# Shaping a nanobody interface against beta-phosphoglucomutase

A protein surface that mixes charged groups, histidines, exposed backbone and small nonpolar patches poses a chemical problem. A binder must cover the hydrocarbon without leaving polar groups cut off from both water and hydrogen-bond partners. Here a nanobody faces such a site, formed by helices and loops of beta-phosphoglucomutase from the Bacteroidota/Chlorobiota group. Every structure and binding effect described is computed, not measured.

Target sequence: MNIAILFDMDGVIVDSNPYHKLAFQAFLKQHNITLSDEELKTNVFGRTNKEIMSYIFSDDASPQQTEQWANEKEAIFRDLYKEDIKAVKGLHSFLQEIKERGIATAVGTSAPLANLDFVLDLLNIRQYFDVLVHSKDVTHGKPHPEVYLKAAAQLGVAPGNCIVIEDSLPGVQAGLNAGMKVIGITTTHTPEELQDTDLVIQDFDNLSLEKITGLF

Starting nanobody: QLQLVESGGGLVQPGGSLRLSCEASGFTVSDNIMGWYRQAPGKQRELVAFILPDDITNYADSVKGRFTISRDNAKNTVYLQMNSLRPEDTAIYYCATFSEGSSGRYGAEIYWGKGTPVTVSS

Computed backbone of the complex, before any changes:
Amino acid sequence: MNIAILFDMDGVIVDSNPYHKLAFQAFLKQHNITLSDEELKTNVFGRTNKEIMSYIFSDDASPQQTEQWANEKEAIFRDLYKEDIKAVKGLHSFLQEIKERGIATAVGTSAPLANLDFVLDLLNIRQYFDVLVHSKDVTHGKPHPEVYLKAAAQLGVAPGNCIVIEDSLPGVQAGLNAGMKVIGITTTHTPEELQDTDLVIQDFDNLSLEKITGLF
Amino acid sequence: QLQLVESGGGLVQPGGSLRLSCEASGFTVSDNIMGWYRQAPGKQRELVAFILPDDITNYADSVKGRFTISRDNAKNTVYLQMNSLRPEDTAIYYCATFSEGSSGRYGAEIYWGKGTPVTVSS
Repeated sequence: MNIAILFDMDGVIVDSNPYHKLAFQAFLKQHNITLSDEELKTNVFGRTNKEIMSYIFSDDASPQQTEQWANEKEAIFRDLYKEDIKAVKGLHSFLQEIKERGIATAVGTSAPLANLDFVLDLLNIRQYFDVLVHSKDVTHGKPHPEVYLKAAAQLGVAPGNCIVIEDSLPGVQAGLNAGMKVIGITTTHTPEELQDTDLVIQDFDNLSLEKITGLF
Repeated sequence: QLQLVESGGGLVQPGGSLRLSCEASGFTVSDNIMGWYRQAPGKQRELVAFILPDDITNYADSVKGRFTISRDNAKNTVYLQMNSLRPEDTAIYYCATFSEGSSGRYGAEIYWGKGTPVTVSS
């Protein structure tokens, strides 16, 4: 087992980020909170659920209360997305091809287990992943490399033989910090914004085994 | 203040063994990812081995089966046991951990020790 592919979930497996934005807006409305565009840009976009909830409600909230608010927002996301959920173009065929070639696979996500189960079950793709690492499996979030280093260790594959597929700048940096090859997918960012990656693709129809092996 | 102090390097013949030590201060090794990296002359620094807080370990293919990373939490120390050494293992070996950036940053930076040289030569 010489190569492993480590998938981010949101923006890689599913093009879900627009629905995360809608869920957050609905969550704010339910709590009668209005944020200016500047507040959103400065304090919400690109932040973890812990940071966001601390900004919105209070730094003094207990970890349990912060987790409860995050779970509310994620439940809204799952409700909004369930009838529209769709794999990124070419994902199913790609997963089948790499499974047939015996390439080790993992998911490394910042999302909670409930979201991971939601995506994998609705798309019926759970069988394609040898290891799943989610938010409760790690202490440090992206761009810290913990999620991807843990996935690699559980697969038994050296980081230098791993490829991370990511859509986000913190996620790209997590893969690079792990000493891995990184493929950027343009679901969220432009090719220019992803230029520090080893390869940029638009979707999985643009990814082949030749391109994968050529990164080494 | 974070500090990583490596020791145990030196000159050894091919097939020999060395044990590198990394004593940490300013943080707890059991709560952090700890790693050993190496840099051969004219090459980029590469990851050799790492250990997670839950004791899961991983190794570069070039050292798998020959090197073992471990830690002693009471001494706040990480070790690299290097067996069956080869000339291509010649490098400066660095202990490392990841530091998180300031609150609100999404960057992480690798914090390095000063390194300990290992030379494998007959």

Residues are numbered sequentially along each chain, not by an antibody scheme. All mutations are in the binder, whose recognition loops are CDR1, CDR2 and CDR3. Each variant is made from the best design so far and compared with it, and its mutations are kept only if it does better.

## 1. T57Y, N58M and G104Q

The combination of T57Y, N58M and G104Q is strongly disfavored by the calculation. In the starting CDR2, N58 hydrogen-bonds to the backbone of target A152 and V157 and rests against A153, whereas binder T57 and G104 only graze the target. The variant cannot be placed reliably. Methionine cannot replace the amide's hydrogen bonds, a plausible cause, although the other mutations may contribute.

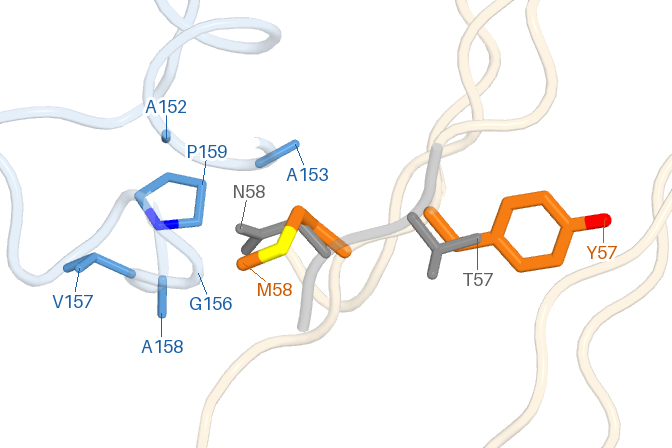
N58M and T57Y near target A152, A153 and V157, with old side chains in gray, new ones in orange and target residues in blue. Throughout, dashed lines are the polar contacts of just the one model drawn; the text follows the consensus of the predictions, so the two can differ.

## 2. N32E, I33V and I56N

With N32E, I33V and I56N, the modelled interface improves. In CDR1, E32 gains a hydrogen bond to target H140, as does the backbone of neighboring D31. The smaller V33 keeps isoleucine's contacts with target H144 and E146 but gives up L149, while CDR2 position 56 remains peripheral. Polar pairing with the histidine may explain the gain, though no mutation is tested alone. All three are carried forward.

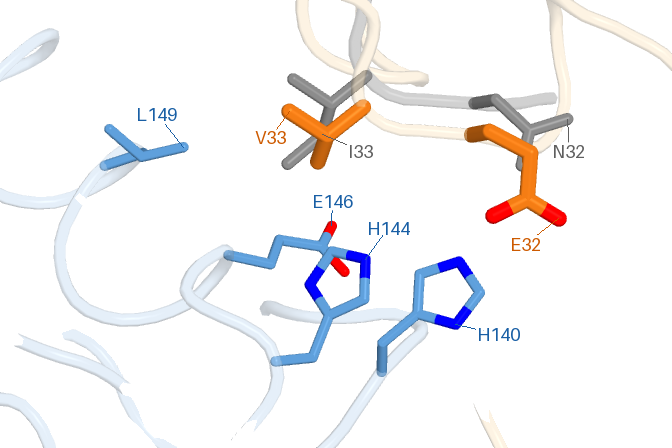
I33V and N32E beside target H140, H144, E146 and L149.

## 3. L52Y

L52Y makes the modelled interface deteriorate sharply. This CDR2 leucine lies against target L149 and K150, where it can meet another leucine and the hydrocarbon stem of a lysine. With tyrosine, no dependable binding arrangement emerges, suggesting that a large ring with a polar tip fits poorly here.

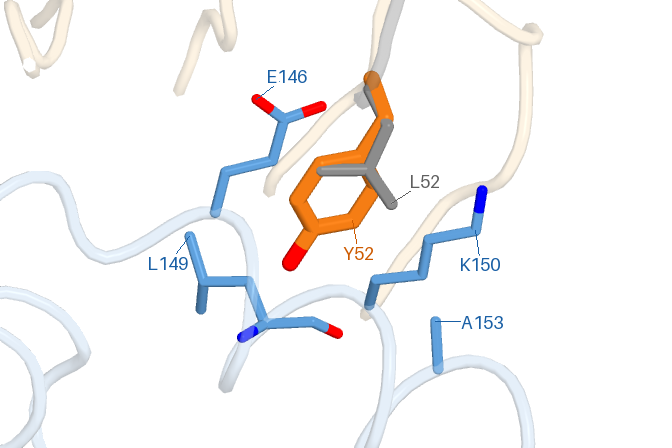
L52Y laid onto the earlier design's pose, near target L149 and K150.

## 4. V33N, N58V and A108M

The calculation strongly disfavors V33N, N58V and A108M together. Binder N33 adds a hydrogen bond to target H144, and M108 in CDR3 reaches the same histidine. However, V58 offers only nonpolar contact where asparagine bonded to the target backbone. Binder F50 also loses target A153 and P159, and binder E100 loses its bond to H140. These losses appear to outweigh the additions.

═══

- TASK BRIEF: An exact reproduction of the data is needed, with no pictures included.

- THE ANSWER:
# Shaping a nanobody interface against beta-phosphoglucomutase

A protein surface that mixes charged groups, histidines, exposed backbone and small nonpolar patches poses a chemical problem. A binder must cover the hydrocarbon without leaving polar groups cut off from both water and hydrogen-bond partners. Here a nanobody faces such a site, formed by helices and loops of beta-phosphoglucomutase from the Bacteroidota/Chlorobiota group. Every structure and binding effect described is computed, not measured.

Target sequence: MNIAILFDMDGVIVDSNPYHKLAFQAFLKQHNITLSDEELKTNVFGRTNKEIMSYIFSDDASPQQTEQWANEKEAIFRDLYKEDIKAVKGLHSFLQEIKERGIATAVGTSAPLANLDFVLDLLNIRQYFDVLVHSKDVTHGKPHPEVYLKAAAQLGVAPGNCIVIEDSLPGVQAGLNAGMKVIGITTTHTPEELQDTDLVIQDFDNLSLEKITGLF

Starting nanobody: QLQLVESGGGLVQPGGSLRLSCEASGFTVSDNIMGWYRQAPGKQRELVAFILPDDITNYADSVKGRFTISRDNAKNTVYLQMNSLRPEDTAIYYCATFSEGSSGRYGAEIYWGKGTPVTVSS

Computed backbone of the complex, before any changes:
Amino acid sequence: MNIAILFDMDGVIVDSNPYHKLAFQAFLKQHNITLSDEELKTNVFGRTNKEIMSYIFSDDASPQQTEQWANEKEAIFRDLYKEDIKAVKGLHSFLQEIKERGIATAVGTSAPLANLDFVLDLLNIRQYFDVLVHSKDVTHGKPHPEVYLKAAAQLGVAPGNCIVIEDSLPGVQAGLNAGMKVIGITTTHTPEELQDTDLVIQDFDNLSLEKITGLF
Amino acid sequence: QLQLVESGGGLVQPGGSLRLSCEASGFTVSDNIMGWYRQAPGKQRELVAFILPDDITNYADSVKGRFTISRDNAKNTVYLQMNSLRPEDTAIYYCATFSEGSSGRYGAEIYWGKGTPVTVSS
Repeated sequence: MNIAILFDMDGVIVDSNPYHKLAFQAFLKQHNITLSDEELKTNVFGRTNKEIMSYIFSDDASPQQTEQWANEKEAIFRDLYKEDIKAVKGLHSFLQEIKERGIATAVGTSAPLANLDFVLDLLNIRQYFDVLVHSKDVTHGKPHPEVYLKAAAQLGVAPGNCIVIEDSLPGVQAGLNAGMKVIGITTTHTPEELQDTDLVIQDFDNLSLEKITGLF
Repeated sequence: QLQLVESGGGLVQPGGSLRLSCEASGFTVSDNIMGWYRQAPGKQRELVAFILPDDITNYADSVKGRFTISRDNAKNTVYLQMNSLRPEDTAIYYCATFSEGSSGRYGAEIYWGKGTPVTVSS
């Protein structure tokens, strides 16, 4: 087992980020909170659920209360997305091809287990992943490399033989910090914004085994 | 203040063994990812081995089966046991951990020790 592919979930497996934005807006409305565009840009976009909830409600909230608010927002996301959920173009065929070639696979996500189960079950793709690492499996979030280093260790594959597929700048940096090859997918960012990656693709129809092996 | 102090390097013949030590201060090794990296002359620094807080370990293919990373939490120390050494293992070996950036940053930076040289030569 010489190569492993480590998938981010949101923006890689599913093009879900627009629905995360809608869920957050609905969550704010339910709590009668209005944020200016500047507040959103400065304090919400690109932040973890812990940071966001601390900004919105209070730094003094207990970890349990912060987790409860995050779970509310994620439940809204799952409700909004369930009838529209769709794999990124070419994902199913790609997963089948790499499974047939015996390439080790993992998911490394910042999302909670409930979201991971939601995506994998609705798309019926759970069988394609040898290891799943989610938010409760790690202490440090992206761009810290913990999620991807843990996935690699559980697969038994050296980081230098791993490829991370990511859509986000913190996620790209997590893969690079792990000493891995990184493929950027343009679901969220432009090719220019992803230029520090080893390869940029638009979707999985643009990814082949030749391109994968050529990164080494 | 974070500090990583490596020791145990030196000159050894091919097939020999060395044990590198990394004593940490300013943080707890059991709560952090700890790693050993190496840099051969004219090459980029590469990851050799790492250990997670839950004791899961991983190794570069070039050292798998020959090197073992471990830690002693009471001494706040990480070790690299290097067996069956080869000339291509010649490098400066660095202990490392990841530091998180300031609150609100999404960057992480690798914090390095000063390194300990290992030379494998007959």

Residues are numbered sequentially along each chain, not by an antibody scheme. All mutations are in the binder, whose recognition loops are CDR1, CDR2 and CDR3. Each variant is made from the best design so far and compared with it, and its mutations are kept only if it does better.

## 1. T57Y, N58M and G104Q

The combination of T57Y, N58M and G104Q is strongly disfavored by the calculation. In the starting CDR2, N58 hydrogen-bonds to the backbone of target A152 and V157 and rests against A153, whereas binder T57 and G104 only graze the target. The variant cannot be placed reliably. Methionine cannot replace the amide's hydrogen bonds, a plausible cause, although the other mutations may contribute.

N58M and T57Y near target A152, A153 and V157, with old side chains in gray, new ones in orange and target residues in blue. Throughout, dashed lines are the polar contacts of just the one model drawn; the text follows the consensus of the predictions, so the two can differ.

## 2. N32E, I33V and I56N

With N32E, I33V and I56N, the modelled interface improves. In CDR1, E32 gains a hydrogen bond to target H140, as does the backbone of neighboring D31. The smaller V33 keeps isoleucine's contacts with target H144 and E146 but gives up L149, while CDR2 position 56 remains peripheral. Polar pairing with the histidine may explain the gain, though no mutation is tested alone. All three are carried forward.

I33V and N32E beside target H140, H144, E146 and L149.

## 3. L52Y

L52Y makes the modelled interface deteriorate sharply. This CDR2 leucine lies against target L149 and K150, where it can meet another leucine and the hydrocarbon stem of a lysine. With tyrosine, no dependable binding arrangement emerges, suggesting that a large ring with a polar tip fits poorly here.

L52Y laid onto the earlier design's pose, near target L149 and K150.

## 4. V33N, N58V and A108M

The calculation strongly disfavors V33N, N58V and A108M together. Binder N33 adds a hydrogen bond to target H144, and M108 in CDR3 reaches the same histidine. However, V58 offers only nonpolar contact where asparagine bonded to the target backbone. Binder F50 also loses target A153 and P159, and binder E100 loses its bond to H140. These losses appear to outweigh the additions.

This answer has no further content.